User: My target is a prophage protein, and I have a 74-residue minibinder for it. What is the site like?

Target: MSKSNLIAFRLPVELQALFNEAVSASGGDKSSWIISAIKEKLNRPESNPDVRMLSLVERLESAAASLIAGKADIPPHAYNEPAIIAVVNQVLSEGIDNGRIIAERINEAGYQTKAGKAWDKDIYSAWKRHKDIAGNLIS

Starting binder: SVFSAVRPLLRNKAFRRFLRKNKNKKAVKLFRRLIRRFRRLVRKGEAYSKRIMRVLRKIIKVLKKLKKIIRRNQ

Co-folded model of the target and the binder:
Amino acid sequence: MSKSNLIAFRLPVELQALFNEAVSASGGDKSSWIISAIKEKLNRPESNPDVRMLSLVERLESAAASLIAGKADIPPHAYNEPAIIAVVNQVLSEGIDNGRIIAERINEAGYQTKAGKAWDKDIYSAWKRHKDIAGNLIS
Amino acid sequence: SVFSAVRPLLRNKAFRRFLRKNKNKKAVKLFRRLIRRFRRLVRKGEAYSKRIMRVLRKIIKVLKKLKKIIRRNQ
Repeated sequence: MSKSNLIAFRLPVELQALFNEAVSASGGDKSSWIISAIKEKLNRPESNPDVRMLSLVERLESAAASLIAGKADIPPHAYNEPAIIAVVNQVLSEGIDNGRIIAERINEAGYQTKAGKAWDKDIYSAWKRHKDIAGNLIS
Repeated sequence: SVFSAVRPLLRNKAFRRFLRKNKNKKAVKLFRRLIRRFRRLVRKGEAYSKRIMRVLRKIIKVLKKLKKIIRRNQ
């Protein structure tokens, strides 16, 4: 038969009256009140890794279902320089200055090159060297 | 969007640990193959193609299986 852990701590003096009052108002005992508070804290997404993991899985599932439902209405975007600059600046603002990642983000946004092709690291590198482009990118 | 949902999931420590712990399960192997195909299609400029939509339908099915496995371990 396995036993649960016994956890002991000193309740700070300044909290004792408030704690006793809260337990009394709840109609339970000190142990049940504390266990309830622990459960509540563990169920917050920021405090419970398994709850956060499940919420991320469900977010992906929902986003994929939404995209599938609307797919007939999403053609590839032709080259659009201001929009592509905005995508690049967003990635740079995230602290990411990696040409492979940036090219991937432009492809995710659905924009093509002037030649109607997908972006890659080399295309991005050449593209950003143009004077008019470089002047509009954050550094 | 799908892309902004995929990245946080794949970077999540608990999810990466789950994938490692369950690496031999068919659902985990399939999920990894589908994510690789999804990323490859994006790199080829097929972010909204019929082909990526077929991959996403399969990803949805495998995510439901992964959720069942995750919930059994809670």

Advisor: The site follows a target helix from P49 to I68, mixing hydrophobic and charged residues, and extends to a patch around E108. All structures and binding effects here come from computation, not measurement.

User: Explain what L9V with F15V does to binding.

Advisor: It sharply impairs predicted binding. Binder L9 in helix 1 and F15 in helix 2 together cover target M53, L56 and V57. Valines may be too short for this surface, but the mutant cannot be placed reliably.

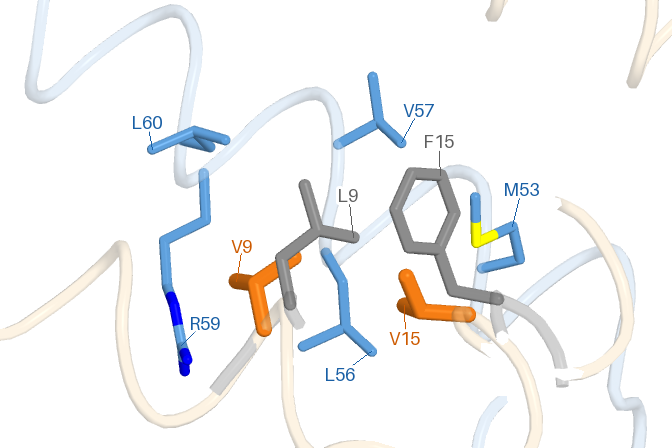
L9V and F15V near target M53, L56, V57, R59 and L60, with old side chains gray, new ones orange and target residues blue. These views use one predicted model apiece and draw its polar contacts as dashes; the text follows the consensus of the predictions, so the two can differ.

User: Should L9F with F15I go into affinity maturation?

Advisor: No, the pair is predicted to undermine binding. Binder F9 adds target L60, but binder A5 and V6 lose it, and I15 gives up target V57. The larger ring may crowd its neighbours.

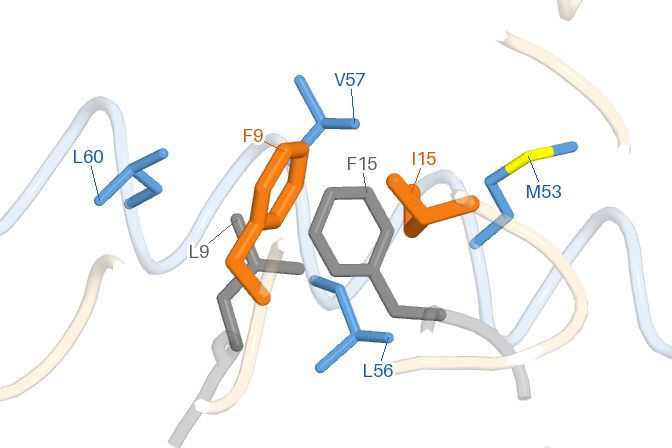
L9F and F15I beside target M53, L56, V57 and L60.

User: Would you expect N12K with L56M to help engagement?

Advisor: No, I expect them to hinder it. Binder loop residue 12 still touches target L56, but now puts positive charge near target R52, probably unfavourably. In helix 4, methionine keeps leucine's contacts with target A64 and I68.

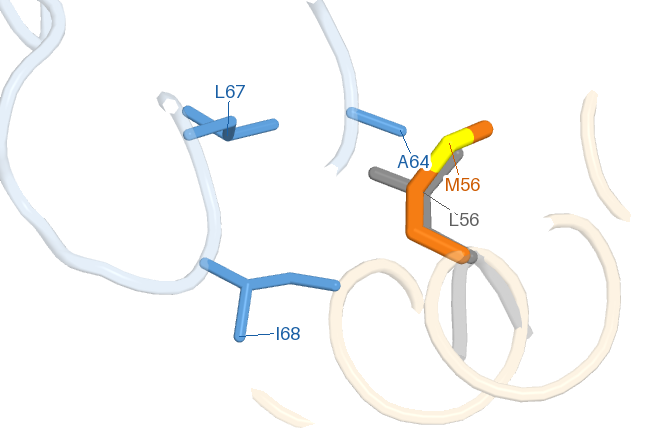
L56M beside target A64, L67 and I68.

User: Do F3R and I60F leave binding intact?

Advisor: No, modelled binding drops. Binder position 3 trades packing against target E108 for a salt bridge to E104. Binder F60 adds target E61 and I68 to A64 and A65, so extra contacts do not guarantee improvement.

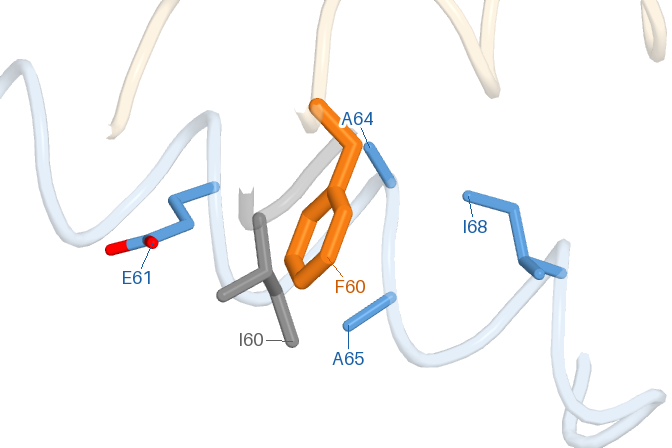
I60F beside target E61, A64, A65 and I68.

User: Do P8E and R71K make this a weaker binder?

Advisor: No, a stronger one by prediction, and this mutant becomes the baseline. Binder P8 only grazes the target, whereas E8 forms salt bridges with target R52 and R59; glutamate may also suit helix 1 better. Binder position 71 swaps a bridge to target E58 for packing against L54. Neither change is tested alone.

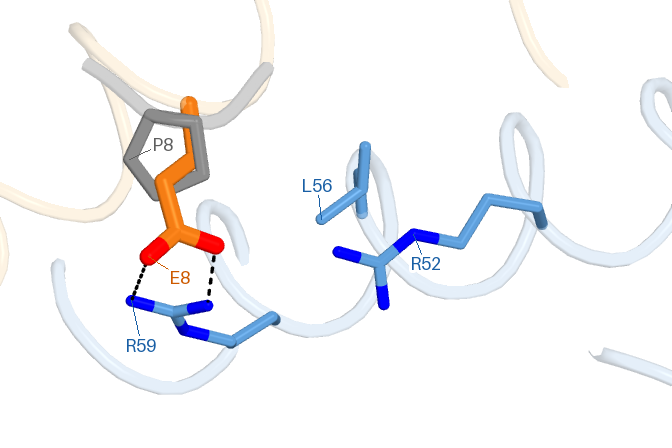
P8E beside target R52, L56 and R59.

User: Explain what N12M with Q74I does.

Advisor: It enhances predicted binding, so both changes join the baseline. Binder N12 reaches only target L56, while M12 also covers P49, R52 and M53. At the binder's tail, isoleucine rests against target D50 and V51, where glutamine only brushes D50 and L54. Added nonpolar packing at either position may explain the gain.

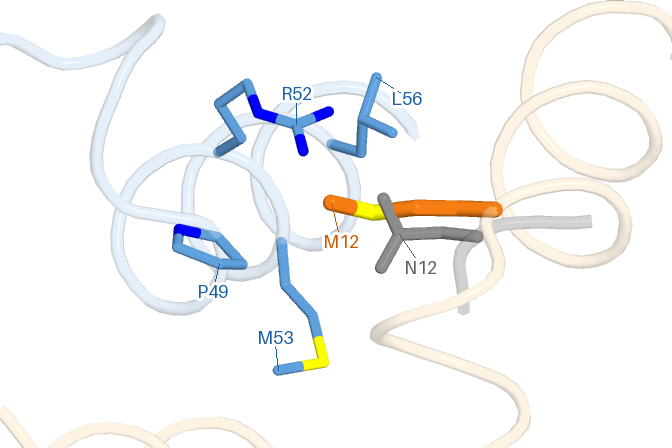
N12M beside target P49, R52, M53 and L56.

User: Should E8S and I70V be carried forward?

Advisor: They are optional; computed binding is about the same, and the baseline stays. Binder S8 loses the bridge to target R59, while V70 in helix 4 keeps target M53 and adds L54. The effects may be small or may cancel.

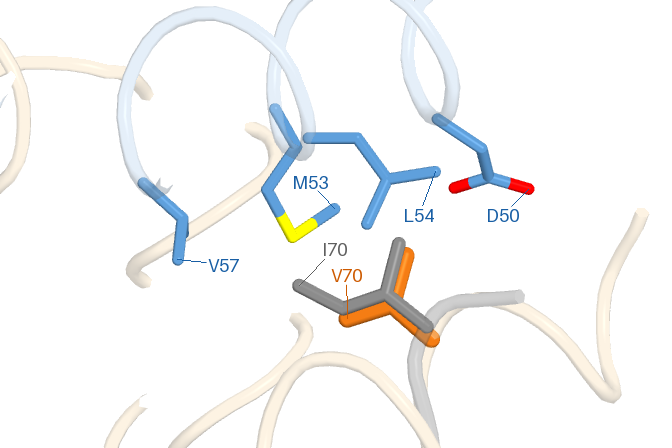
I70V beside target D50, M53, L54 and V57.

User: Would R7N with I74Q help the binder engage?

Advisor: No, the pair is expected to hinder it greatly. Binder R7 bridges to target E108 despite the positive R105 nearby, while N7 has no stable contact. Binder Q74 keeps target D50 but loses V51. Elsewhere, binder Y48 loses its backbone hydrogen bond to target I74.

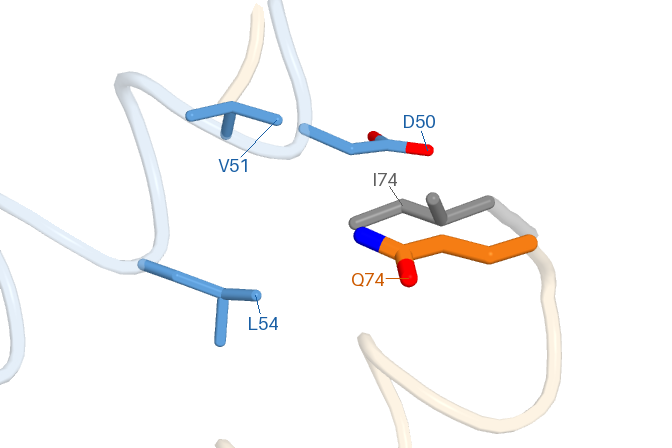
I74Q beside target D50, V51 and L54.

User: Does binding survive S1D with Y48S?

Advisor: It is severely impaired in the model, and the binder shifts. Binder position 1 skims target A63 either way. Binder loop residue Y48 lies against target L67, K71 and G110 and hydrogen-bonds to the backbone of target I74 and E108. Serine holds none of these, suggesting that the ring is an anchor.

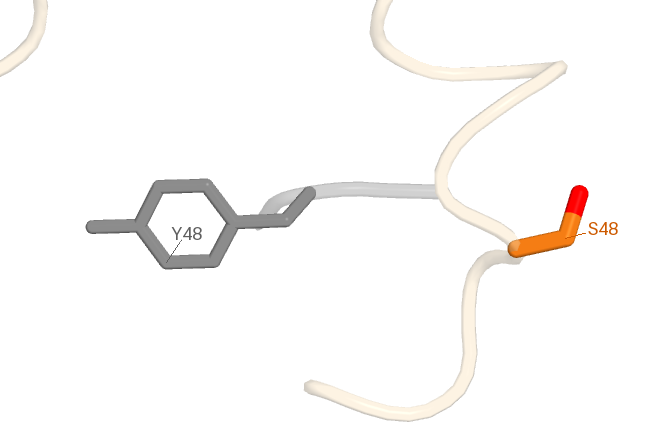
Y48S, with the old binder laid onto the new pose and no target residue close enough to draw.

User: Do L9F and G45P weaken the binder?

==============================

**WHAT THIS TASK INVOLVES:** Scan the listing for the word "acid". Copy every line in which it appears.

**OUTPUT OF THE EXERCISE:**
Amino acid sequence: MSKSNLIAFRLPVELQALFNEAVSASGGDKSSWIISAIKEKLNRPESNPDVRMLSLVERLESAAASLIAGKADIPPHAYNEPAIIAVVNQVLSEGIDNGRIIAERINEAGYQTKAGKAWDKDIYSAWKRHKDIAGNLIS
Amino acid sequence: SVFSAVRPLLRNKAFRRFLRKNKNKKAVKLFRRLIRRFRRLVRKGEAYSKRIMRVLRKIIKVLKKLKKIIRRNQ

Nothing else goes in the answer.